A mudança reduz impactos potenciais sobre produtos estratégicos da pauta mineira e contribui para manter a competitividade da indústria do estado.
A nova alíquota foi oficializada após decisão da Suprema Corte dos Estados Unidos que invalidou tarifas amplas impostas com base na Lei de Poderes Econômicos de Emergência Internacional (IEEPA). Com a regulamentação publicada, setores como alimentos, máquinas e equipamentos, dispositivos elétricos e produtos químicos — que vinham sendo sobretaxados em até 50% — passam a ter carga reduzida para 10%.
Além disso, o recuo em relação aos 15% inicialmente sinalizados evita aumento de tarifa para diversos produtos brasileiros que já estavam submetidos à alíquota de 10%. Caso a base tivesse sido elevada, haveria impacto direto sobre parte relevante da pauta exportadora mineira para os Estados Unidos.
Produtos estratégicos
Entre os principais produtos exportados por Minas Gerais ao mercado norte-americano entre 2021 e 2025 estão:
- Ferrogusa, que somou US$ 4,55 bilhões no período e representa 24% da pauta estadual para os EUA;
- Silício metálico, com US$ 718,39 milhões;
- Quartzitos, que também integram o fluxo comercial, incluindo remessas realizadas por portos do Espírito Santo.

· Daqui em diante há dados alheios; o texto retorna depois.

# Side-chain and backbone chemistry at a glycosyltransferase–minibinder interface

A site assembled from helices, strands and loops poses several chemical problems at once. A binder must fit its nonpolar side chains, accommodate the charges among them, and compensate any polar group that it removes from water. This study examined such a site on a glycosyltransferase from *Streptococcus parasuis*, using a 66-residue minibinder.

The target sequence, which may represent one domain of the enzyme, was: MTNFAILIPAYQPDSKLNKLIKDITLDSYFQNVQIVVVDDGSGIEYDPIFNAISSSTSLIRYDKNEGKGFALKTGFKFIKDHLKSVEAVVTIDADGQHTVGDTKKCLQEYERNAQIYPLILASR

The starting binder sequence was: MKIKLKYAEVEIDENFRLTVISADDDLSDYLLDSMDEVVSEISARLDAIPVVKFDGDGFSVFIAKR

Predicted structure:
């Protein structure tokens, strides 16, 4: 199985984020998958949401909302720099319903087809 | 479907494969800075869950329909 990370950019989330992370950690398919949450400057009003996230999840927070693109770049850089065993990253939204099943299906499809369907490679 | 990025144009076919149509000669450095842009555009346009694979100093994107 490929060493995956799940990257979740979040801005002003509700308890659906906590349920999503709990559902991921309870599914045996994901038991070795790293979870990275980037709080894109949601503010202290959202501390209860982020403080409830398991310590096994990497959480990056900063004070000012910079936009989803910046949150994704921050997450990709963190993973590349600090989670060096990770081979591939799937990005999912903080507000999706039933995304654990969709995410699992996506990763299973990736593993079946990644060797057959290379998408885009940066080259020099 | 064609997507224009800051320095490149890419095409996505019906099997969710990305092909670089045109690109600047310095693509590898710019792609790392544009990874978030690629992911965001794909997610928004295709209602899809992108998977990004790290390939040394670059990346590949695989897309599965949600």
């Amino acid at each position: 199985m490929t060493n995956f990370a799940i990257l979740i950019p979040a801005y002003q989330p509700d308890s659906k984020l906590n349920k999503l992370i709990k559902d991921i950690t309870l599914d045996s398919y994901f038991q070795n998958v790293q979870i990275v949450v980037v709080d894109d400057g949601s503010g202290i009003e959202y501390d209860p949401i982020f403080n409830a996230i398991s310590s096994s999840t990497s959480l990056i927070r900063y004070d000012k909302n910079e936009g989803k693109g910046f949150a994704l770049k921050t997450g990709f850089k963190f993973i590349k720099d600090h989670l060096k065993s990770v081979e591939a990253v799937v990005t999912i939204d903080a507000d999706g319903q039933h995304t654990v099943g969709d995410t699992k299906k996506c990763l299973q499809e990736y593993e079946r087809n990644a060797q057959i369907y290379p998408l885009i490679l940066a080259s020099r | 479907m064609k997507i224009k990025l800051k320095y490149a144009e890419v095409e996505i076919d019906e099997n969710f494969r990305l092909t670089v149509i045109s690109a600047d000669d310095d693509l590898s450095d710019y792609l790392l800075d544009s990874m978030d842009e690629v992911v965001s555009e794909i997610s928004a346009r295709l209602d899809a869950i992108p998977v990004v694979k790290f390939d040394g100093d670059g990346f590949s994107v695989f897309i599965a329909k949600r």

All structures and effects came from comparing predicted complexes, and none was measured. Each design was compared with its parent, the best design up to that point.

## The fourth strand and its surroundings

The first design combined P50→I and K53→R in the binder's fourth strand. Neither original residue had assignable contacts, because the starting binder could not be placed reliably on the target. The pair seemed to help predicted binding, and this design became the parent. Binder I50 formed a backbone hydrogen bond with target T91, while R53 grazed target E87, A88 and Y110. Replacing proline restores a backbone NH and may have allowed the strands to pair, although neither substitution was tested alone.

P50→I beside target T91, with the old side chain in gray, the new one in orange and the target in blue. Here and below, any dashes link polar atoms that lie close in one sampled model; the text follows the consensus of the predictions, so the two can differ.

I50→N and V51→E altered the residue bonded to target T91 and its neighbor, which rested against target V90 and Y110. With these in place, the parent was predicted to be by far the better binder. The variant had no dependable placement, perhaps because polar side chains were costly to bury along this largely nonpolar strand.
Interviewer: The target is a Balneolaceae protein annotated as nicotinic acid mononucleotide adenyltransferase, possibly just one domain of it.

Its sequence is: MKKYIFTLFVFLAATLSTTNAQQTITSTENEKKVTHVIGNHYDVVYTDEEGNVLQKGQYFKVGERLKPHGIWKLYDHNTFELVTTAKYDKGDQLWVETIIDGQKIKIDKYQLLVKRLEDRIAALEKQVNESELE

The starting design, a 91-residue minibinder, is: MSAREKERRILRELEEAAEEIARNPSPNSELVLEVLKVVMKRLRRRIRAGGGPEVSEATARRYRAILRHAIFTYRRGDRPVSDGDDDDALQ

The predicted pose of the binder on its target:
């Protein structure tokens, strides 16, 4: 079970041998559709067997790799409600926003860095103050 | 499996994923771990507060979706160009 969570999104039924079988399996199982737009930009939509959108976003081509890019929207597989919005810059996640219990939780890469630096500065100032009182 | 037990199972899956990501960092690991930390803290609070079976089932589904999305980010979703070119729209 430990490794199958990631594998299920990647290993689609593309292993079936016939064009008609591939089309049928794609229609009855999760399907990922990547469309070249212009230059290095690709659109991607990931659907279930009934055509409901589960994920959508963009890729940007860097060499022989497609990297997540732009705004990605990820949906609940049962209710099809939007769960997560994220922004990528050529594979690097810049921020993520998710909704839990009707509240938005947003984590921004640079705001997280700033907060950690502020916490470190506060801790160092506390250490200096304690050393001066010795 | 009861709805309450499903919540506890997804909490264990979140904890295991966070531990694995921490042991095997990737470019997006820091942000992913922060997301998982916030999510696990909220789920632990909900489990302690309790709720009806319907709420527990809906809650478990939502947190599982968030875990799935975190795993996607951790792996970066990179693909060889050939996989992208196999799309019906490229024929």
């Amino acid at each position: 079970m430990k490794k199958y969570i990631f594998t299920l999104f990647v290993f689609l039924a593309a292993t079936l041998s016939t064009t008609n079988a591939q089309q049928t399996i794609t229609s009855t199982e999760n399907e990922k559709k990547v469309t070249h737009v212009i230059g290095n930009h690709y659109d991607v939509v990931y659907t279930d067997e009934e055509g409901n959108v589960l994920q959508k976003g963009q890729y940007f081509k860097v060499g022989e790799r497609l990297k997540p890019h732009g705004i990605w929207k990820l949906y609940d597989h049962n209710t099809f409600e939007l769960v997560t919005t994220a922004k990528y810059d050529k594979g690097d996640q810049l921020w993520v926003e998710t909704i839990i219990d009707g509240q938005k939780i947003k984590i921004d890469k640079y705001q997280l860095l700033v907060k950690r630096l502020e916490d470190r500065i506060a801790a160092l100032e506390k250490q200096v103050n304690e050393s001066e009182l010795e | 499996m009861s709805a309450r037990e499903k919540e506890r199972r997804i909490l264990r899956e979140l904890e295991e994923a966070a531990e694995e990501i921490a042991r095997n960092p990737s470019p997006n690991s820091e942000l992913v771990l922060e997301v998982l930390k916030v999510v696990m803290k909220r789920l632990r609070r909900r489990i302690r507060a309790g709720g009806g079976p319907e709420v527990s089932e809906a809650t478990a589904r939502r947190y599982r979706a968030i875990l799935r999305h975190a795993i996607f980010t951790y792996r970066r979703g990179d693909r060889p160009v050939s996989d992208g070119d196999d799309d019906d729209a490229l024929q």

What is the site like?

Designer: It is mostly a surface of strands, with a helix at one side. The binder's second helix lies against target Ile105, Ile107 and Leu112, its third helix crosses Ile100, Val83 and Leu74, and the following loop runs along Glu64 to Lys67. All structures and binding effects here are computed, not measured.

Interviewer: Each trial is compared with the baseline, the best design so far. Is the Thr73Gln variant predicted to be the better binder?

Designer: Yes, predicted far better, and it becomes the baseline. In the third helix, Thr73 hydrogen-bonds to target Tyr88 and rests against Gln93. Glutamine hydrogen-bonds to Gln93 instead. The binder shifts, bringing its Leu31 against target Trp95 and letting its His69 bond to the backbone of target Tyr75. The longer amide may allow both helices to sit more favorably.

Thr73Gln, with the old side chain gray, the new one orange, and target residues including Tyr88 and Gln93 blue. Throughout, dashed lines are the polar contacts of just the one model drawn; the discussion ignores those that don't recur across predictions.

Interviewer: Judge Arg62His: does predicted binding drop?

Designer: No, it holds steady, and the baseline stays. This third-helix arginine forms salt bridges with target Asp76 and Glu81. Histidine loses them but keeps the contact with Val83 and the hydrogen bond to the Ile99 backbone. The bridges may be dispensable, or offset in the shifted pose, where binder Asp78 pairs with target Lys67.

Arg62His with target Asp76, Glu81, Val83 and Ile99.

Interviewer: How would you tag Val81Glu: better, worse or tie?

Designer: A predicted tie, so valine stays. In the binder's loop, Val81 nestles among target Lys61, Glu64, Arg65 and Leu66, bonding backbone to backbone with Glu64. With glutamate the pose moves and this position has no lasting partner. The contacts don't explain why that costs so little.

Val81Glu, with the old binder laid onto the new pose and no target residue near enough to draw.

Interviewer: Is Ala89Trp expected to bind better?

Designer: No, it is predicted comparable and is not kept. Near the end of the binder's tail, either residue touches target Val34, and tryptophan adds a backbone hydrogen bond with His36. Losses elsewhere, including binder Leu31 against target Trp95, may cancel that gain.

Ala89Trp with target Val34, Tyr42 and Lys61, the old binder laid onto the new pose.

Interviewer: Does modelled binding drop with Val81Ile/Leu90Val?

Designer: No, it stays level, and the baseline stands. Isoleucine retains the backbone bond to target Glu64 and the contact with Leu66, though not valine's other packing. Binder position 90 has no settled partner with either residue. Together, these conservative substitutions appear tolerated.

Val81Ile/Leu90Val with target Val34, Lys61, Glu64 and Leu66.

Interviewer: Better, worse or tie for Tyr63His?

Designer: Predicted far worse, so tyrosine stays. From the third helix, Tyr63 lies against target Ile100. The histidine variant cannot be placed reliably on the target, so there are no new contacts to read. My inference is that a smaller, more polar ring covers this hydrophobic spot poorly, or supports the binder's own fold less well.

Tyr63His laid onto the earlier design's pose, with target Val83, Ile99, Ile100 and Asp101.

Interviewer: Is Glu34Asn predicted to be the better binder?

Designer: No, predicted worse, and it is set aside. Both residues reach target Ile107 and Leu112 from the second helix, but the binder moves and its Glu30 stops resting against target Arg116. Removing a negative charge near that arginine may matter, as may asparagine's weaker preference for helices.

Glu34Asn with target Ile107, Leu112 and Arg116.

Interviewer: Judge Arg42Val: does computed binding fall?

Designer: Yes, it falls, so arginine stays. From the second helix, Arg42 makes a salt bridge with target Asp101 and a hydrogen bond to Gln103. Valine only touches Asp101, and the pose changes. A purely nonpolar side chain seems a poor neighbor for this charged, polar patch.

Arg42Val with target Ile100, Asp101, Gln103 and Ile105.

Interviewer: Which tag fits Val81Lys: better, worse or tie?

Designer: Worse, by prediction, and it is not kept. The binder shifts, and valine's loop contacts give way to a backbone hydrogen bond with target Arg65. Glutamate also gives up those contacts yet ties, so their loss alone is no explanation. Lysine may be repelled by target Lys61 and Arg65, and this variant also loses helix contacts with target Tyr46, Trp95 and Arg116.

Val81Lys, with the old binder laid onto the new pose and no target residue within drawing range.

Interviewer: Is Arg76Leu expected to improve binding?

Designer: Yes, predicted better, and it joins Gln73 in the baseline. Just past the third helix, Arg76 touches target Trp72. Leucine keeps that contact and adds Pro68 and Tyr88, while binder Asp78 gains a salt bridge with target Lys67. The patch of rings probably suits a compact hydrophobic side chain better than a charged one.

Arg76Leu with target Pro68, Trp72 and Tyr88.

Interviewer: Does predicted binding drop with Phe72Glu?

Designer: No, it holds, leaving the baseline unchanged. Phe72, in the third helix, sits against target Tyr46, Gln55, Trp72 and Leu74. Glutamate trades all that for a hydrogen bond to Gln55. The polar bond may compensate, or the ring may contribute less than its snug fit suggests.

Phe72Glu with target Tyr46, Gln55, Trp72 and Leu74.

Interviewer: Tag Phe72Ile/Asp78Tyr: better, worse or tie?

Para o presidente da FIEMG, Flávio Roscoe, a consolidação da alíquota em 10% reduz parte das incertezas e evita perdas adicionais de competitividade.
“ A confirmação da tarifa em 10% preserva uma parcela importante das exportações mineiras e contribui para manter condições mais equilibradas de concorrência no mercado norte-americano. Em um cenário internacional instável, decisões que evitam aumento adicional de custos são fundamentais para dar previsibilidade às empresas e proteger empregos”, afirma.
A FIEMG informou que seguirá acompanhando os desdobramentos da política comercial dos Estados Unidos e defendendo o diálogo bilateral como caminho para assegurar estabilidade nas relações econômicas e condições justas de competição para a indústria mineira.